Whether storming the state Capitol or walking the streets of Oakland, the Black Panthers were known for openly carrying firearms. Army veteran Richard Aoki was known as the left-wing activist who supplied some of their guns and taught them how to shoot. But there was a side of him that even his closest allies didn't know about.
"Him even talking to the FBI, yeah, so that's kind of a shocking thing for me to hear," friend Harvey Dong said.
Aoki wasn't just talking to the FBI but regularly informing on the Black Panther party's activities. It came to light in recently obtained FBI documents listing some of the bureau's confidential sources.
"Most of their names were blacked out, but for some reason, Richard Aoki's name had not been blacked out and he was listed in the report as informant T-2," Rosenfeld said.
Rosenfeld says a former FBI agent he interviewed for his new book immediately recognized Aoki's name.
"And he says, 'Aoki was my informant; I developed him,'" Rosenfeld said.
The agent said he asked Aoki to start going to meetings of left-wing groups and to report back on what he heard. As he worked his way into a leadership role, Aoki became one of the bureau's best sources.
Retired agent Wes Swearingen says being Japanese may have helped him keep his cover. "Nobody's going to guess that he might be an informant," he said. "In San Francisco, he can meet with a Japanese FBI agent out in the public. They can have lunch."
But while Aoki gave the FBI valuable information, he was also putting guns in the hands of radicals.

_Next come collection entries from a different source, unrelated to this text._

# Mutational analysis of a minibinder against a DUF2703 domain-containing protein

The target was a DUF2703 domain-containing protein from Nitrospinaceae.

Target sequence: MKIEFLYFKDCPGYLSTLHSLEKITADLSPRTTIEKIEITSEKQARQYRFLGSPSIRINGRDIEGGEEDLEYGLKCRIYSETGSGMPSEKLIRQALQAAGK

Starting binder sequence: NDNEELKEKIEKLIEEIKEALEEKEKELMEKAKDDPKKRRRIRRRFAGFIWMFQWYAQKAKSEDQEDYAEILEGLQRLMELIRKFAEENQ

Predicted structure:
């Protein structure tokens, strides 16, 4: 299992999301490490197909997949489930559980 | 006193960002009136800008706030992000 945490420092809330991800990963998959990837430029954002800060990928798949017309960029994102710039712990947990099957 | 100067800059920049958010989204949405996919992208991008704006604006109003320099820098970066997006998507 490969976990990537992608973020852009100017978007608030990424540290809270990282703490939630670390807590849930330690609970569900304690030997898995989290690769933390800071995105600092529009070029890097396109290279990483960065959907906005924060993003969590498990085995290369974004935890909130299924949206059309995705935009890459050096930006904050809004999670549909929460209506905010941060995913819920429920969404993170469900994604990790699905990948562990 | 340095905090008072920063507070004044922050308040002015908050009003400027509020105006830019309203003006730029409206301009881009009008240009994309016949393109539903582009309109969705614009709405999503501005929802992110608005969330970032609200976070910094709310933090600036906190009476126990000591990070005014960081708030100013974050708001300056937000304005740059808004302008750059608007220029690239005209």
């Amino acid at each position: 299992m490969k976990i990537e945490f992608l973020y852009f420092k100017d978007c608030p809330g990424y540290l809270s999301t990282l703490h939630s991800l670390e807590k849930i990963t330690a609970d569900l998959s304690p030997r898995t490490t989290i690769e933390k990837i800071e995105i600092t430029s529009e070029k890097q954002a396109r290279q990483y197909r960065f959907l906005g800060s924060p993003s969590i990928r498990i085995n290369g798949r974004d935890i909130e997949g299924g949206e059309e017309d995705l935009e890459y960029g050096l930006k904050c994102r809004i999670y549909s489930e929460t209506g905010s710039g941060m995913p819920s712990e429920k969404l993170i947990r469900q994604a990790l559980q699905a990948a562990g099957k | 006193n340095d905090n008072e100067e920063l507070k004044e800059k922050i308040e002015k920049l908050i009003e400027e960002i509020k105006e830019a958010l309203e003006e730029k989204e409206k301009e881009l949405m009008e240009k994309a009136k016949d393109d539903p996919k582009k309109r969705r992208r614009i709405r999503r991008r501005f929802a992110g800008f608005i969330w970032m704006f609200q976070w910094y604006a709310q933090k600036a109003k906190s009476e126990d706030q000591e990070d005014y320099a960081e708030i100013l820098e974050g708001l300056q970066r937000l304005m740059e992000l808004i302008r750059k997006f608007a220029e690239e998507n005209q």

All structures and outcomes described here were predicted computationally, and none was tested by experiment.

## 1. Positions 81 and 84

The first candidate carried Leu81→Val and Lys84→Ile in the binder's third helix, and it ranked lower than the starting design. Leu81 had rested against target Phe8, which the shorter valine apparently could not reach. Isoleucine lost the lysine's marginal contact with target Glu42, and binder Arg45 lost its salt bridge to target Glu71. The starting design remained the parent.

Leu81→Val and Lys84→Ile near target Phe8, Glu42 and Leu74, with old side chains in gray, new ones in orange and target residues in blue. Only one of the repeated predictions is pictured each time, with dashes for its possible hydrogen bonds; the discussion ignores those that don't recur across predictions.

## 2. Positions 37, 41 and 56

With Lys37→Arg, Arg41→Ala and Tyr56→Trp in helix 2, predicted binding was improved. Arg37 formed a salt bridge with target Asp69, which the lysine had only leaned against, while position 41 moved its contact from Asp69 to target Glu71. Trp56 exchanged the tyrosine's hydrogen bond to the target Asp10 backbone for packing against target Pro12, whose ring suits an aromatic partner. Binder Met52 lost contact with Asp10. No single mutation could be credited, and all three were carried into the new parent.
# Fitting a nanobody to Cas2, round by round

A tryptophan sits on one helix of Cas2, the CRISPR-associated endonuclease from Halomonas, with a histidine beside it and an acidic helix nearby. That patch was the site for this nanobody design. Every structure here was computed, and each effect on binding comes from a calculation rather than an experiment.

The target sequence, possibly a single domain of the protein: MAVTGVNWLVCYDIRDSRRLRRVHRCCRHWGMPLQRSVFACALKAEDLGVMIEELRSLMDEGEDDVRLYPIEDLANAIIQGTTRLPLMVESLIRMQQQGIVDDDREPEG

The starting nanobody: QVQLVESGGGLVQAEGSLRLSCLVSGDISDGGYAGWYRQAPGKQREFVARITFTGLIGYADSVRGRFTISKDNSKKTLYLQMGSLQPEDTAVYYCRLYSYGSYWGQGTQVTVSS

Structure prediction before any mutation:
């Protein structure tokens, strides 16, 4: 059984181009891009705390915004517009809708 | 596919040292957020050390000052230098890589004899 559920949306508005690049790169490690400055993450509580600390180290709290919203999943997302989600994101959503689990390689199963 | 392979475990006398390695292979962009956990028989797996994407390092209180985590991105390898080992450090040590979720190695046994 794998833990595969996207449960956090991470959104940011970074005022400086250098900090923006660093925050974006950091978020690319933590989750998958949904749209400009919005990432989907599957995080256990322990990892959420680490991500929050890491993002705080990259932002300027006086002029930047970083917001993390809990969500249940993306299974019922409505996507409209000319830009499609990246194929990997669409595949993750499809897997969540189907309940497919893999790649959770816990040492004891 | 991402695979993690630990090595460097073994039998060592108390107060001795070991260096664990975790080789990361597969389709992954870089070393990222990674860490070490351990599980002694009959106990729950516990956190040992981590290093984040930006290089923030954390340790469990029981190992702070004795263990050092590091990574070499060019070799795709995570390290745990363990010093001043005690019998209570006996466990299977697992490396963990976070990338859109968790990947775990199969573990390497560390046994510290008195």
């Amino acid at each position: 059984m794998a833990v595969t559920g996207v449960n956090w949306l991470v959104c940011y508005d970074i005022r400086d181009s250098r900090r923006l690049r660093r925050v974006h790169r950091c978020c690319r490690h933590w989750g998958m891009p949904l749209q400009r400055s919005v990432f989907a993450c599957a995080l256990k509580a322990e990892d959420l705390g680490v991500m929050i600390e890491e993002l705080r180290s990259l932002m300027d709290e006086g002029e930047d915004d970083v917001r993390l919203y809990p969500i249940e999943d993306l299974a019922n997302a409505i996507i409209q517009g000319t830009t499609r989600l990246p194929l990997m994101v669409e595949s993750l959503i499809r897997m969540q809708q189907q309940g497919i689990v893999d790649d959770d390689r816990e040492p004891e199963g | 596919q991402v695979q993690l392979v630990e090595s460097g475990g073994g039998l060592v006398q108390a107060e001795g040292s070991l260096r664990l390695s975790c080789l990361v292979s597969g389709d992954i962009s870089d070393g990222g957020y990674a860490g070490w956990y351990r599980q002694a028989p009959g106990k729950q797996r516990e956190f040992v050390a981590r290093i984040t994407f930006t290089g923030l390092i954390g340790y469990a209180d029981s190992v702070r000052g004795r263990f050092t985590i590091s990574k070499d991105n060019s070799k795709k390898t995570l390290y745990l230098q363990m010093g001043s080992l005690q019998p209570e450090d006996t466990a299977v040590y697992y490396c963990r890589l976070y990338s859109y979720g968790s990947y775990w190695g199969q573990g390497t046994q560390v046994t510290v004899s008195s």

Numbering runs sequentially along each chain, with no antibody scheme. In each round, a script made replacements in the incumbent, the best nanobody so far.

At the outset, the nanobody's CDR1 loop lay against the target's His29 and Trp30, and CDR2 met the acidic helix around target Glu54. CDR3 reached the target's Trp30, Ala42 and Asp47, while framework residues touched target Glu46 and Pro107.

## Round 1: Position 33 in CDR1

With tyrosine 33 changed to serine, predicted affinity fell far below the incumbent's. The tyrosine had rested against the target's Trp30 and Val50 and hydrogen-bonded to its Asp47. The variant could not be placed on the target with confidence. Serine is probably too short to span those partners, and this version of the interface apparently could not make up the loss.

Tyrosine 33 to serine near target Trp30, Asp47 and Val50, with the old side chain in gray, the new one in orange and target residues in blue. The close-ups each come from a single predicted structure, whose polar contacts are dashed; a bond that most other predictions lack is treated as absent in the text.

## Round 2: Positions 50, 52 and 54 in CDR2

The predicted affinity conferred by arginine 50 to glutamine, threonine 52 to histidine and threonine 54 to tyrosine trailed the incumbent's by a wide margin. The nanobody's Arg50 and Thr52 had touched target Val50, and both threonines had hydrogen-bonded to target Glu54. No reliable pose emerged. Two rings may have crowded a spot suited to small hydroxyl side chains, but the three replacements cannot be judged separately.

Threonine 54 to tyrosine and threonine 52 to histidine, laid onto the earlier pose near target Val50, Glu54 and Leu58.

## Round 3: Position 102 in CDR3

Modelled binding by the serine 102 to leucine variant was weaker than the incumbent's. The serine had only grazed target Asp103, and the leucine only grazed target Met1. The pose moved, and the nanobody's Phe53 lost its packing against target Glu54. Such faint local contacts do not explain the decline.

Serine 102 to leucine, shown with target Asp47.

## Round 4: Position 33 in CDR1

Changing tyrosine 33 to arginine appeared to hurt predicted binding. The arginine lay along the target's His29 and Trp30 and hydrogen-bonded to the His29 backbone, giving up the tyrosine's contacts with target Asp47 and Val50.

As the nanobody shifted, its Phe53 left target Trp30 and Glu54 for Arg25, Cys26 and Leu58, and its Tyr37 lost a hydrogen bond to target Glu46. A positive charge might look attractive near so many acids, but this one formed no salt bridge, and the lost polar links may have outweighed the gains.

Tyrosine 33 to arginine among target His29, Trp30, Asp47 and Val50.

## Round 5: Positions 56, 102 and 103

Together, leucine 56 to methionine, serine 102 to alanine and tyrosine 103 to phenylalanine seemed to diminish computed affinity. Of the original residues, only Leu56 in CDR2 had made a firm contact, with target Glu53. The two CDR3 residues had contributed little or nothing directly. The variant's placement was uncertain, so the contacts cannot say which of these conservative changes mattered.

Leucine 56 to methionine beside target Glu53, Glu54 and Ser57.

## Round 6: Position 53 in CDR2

"He provided not only weapons but weapons training," Swearingen said. "The question I had was, did the FBI know that Richard Aoki was arming the Black Panthers?"
Swearingen says the answer is likely in Aoki's main file -- a file the FBI still hasn't made public.
"They definitely would've had that information placed somewhere," Swearingen said.
Three years ago, Aoki committed suicide after a long battle with illness. At the time, his connection to the FBI was still a secret, but his patriotism was not. Authorities found his body next to two neatly-pressed uniforms -- one from the Black Panthers, the other from the Army.
Rosenfeld's book "Subversives: The FBI's War on Student Radicals, and Reagan's Rise to Power" was published by Farrar, Straus and Giroux.